◆ **AVAILABLE RECORDS**:
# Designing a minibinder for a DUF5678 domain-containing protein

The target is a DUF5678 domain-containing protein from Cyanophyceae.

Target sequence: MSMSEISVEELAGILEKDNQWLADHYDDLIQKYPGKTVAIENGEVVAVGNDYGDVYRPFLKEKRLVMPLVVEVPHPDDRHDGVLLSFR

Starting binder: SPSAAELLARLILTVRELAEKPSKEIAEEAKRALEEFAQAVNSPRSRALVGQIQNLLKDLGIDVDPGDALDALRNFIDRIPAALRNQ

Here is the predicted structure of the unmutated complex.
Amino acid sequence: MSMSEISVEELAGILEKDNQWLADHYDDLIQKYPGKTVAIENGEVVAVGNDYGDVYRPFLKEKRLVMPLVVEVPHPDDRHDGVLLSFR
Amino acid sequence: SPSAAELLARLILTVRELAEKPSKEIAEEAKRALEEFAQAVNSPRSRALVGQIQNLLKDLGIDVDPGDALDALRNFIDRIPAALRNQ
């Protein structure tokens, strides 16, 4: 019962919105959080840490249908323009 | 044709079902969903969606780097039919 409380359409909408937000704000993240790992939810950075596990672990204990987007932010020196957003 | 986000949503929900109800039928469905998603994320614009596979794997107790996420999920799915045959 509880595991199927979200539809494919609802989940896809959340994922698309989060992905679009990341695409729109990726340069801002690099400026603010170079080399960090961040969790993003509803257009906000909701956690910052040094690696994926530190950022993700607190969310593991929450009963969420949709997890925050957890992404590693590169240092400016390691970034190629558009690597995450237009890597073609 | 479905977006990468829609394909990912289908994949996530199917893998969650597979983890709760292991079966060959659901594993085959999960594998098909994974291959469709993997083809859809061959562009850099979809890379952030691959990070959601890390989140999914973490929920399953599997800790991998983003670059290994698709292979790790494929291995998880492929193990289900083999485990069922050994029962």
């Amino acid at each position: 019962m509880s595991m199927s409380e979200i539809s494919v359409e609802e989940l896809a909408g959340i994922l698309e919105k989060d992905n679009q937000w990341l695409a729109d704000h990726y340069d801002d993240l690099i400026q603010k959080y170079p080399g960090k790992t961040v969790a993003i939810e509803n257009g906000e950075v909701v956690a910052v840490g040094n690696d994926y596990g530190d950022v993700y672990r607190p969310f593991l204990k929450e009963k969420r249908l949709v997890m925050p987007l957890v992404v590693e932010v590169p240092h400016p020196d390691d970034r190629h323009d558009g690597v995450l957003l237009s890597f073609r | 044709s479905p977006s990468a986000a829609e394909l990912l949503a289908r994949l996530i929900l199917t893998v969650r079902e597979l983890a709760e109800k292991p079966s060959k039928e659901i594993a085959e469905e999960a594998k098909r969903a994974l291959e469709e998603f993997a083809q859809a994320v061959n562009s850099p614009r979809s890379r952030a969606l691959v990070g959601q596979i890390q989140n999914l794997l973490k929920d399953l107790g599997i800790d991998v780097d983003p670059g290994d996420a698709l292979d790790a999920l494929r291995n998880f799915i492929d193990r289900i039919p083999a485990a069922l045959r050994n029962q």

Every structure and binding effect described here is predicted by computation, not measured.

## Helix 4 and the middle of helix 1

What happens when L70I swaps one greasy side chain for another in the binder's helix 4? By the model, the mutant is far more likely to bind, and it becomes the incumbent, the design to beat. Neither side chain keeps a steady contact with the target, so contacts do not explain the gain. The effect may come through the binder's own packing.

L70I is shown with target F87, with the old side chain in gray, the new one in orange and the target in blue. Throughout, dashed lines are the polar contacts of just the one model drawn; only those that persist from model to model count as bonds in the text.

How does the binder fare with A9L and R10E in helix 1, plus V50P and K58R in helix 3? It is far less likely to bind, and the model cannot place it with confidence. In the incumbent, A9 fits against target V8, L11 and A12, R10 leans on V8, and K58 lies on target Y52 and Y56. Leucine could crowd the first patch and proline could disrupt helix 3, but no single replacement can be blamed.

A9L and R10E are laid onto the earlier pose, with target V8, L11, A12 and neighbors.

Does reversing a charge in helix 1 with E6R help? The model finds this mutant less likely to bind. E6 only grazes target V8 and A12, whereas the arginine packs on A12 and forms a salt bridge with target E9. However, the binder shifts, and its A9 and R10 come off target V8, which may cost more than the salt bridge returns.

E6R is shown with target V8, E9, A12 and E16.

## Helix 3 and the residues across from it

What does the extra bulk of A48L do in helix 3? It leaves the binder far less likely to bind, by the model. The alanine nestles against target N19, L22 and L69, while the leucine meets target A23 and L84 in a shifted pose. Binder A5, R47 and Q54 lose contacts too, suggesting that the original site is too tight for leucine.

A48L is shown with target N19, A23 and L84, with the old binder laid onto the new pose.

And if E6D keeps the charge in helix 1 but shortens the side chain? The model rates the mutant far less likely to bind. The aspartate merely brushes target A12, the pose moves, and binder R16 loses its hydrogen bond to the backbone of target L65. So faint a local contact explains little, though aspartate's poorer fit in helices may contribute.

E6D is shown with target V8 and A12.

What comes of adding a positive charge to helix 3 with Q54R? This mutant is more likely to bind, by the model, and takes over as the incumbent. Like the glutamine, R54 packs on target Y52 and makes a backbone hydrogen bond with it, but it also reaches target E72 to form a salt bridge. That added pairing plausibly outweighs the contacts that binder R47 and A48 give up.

◆ **WHAT TO PRODUCE**:
Out of the data above, give again only the lines starting at the one holding "And if E6D keeps" and ending at the one holding "E6D is shown with target V8 and A12.", unchanged.

◆ **WORKED SOLUTION**:
And if E6D keeps the charge in helix 1 but shortens the side chain? The model rates the mutant far less likely to bind. The aspartate merely brushes target A12, the pose moves, and binder R16 loses its hydrogen bond to the backbone of target L65. So faint a local contact explains little, though aspartate's poorer fit in helices may contribute.

E6D is shown with target V8 and A12.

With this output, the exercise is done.